Robert and Alison don't speak of the secret they now share. Back at the house, Robert says he killed the dog. Yvonne asks Alison how it was and Alison said it was quite beautiful in a way, which makes Yvonne think she is a freak. It was a stupid subplot all the way around. Designed to make character points but destroying plausibility in the process. Of course, when Yvonne finds out the dog is alive, she won't trust Alison any longer.

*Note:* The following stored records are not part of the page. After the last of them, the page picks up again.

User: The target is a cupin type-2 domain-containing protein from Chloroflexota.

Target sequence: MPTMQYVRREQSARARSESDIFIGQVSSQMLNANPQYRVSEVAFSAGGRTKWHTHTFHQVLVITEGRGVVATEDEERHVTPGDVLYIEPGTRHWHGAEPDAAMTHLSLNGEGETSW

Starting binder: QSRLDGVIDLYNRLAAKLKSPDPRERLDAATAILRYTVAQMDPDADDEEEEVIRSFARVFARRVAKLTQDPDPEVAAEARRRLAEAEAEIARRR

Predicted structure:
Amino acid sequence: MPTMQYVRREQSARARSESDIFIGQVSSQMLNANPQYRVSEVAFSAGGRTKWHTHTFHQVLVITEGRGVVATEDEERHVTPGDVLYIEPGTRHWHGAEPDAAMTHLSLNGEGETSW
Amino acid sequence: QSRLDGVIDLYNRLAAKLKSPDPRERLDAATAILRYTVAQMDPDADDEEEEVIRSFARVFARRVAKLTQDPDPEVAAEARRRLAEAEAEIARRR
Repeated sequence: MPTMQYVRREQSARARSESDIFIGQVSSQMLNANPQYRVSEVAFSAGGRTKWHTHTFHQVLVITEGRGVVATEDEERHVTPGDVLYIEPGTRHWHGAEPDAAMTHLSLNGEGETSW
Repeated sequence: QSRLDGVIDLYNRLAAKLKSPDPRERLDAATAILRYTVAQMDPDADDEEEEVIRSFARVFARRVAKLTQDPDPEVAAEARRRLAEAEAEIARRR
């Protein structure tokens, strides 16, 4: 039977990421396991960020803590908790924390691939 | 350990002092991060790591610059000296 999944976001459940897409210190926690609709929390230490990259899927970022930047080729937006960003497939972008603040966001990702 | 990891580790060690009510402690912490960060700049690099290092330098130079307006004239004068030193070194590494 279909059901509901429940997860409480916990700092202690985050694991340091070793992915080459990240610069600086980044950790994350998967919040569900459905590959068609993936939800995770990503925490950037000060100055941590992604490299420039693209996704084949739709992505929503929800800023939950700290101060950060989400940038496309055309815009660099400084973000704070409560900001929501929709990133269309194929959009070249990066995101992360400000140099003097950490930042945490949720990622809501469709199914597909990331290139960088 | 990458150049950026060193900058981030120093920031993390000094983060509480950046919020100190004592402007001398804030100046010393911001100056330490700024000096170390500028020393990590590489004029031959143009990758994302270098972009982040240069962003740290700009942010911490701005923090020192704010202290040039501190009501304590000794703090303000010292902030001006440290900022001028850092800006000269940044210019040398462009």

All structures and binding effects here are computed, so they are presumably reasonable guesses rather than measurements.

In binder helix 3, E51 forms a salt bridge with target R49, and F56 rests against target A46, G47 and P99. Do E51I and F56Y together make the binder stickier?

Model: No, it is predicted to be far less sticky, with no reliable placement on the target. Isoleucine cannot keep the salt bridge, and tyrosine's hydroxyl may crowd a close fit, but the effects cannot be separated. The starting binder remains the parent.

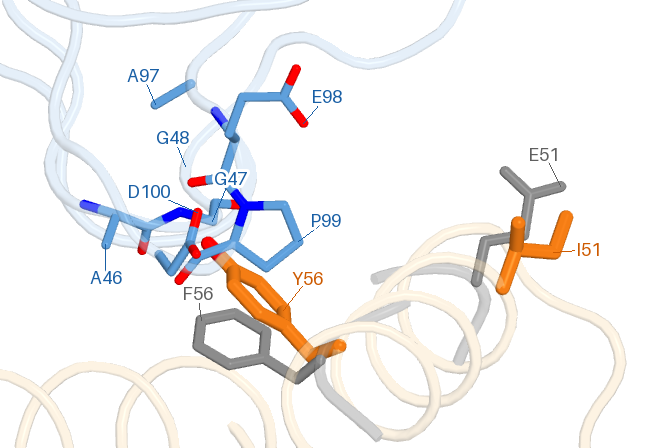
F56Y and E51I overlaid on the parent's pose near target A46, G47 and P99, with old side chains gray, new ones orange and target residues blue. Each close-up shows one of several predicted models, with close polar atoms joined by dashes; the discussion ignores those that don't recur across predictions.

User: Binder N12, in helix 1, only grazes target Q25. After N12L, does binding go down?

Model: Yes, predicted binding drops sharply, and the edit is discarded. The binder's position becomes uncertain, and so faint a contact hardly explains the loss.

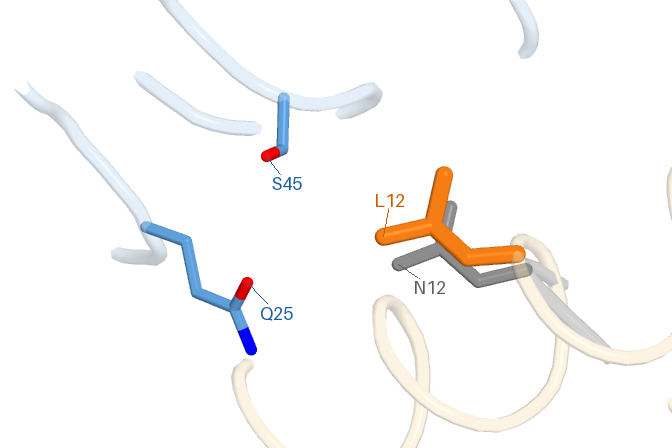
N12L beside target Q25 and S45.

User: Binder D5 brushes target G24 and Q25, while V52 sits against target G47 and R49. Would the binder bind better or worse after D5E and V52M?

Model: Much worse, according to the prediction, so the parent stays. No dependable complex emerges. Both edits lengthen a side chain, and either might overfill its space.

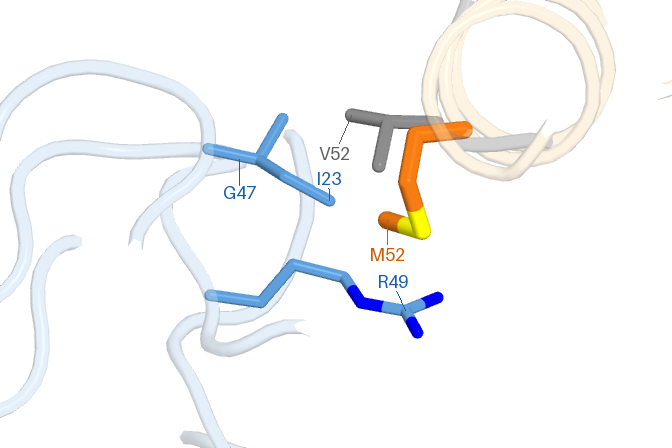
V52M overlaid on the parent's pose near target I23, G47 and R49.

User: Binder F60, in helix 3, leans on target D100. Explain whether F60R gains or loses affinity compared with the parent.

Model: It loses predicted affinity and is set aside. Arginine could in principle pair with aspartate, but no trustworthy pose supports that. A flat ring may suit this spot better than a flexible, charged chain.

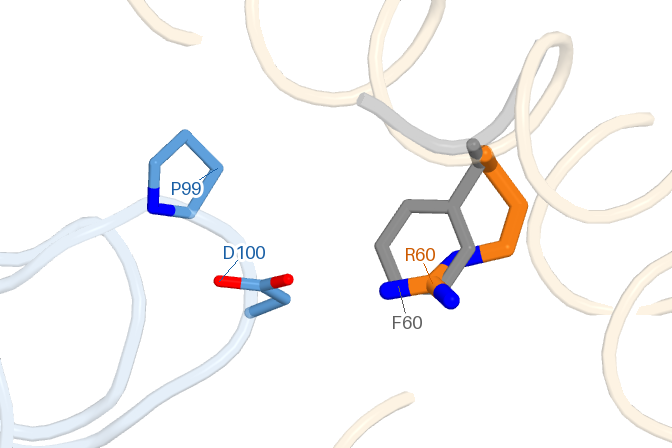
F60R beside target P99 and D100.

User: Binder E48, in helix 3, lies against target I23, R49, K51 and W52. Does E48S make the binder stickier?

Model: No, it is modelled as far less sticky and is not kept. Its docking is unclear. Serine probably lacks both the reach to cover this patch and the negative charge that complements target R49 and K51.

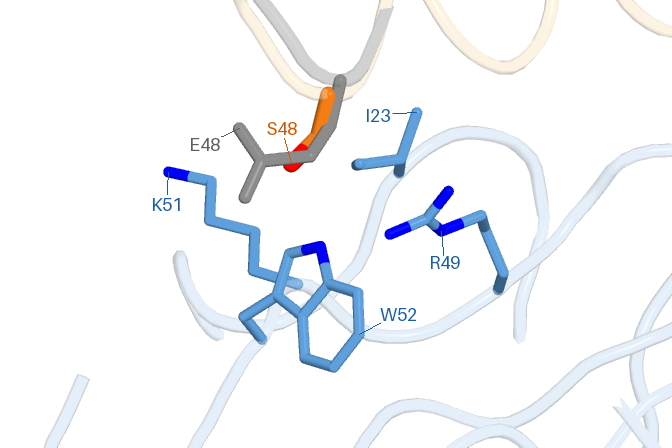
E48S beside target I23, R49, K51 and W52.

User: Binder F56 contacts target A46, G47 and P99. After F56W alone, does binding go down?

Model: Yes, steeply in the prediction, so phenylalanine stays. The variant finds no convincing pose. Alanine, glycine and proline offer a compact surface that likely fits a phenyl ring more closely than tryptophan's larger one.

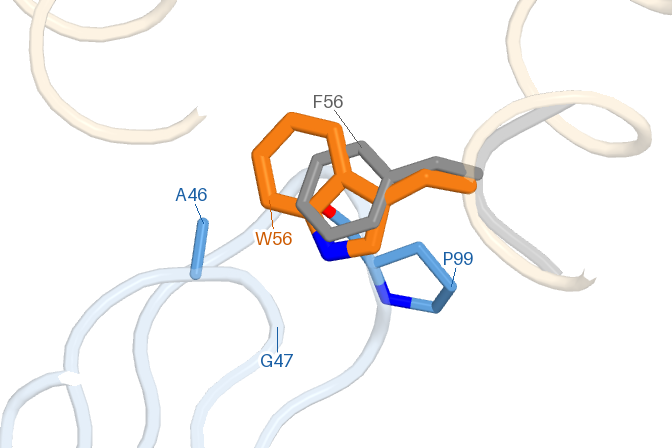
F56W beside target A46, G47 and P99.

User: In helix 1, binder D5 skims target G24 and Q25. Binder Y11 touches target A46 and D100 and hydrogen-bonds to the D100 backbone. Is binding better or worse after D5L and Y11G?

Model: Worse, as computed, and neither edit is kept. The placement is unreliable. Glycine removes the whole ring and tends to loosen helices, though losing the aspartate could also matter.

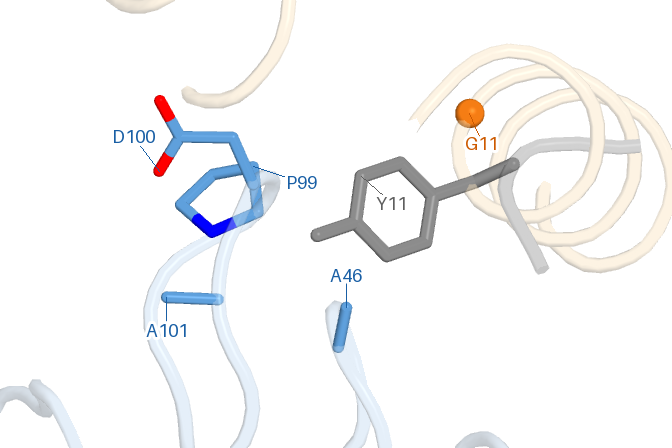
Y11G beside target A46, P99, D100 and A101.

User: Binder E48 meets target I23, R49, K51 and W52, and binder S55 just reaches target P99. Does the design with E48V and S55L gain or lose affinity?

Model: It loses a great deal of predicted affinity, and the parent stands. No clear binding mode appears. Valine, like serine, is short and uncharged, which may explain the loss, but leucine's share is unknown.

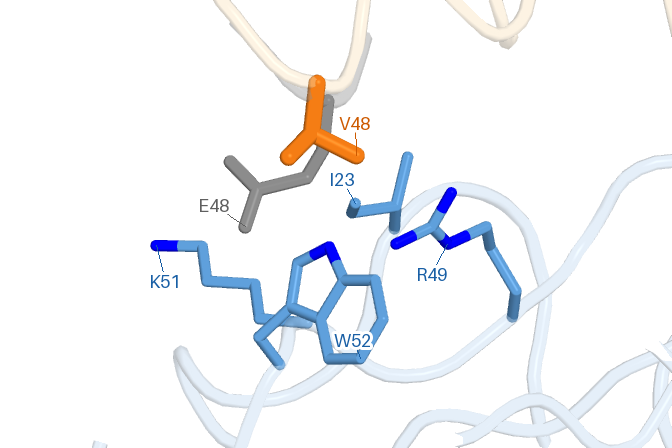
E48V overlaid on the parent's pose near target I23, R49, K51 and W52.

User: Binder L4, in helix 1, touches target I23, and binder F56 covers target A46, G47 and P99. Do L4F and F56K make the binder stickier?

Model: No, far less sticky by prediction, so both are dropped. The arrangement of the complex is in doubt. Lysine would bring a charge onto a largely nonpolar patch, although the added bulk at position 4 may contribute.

Later that night, Alison gets in the pool. She swims strong laps. Noah comes home, sees her is surprised and happy and joins her in the pool, pulling off his trunks. So, what would have been an inspirational moment turns smutty. From the house, as they frolic, Alison can see Robert in the distance. Maybe he sees them (but is not close enough to know that they're doing something in his pool that chlorine can't cure) or maybe he's just reflecting on his own troubled, "she would make me kill my dog" marriage. So, Alison has Noah in her arms, with the prospect of becoming Robert in her future.

In the future they are in the lawyer's office (the same lawyer Helen used for the divorce. So, this guy does divorce and criminal law) and he tells them they must have a change of venue, because the town hates Noah. As do we all. Tell him about that night. Well, Noah knows it looks bad but he had his bumper fixed and was caught on tape with the mechanic because he'd hit a deer. He hit a deer? The lawyer is skeptical. Was Scott Lockhart riding that deer? That's one of the funniest lines in the series! Alison is quiet, tense and jumpy, like she knows Noah is lying or we are supposed to think he is. Noah says he didn't want to be out anyway. After all it was her ex husband's wedding and he doesn't know why he was even invited.

Alison says that Cole was trying to be friendly. Was he, Noah questions. YES, he was, Alison defends. And I like her taking up for Cole. When Noah says that he hated Scott because he got his teen daughter pregnant and was a "lowlife" I wish Alison would show more Lockhart loyalty, but she doesn't.

There was an episode last year without Cole and Helen that was painfully dull, but this episode wasn't. When I don't see Cole in the promo for next week, I am not happy that we go 2 weeks without him. On the other hand, I thought the parallel between Robert and Alison was a good and thoughtful one and it helped me explore Alison's doubts about where her relationship is at more than any words could have.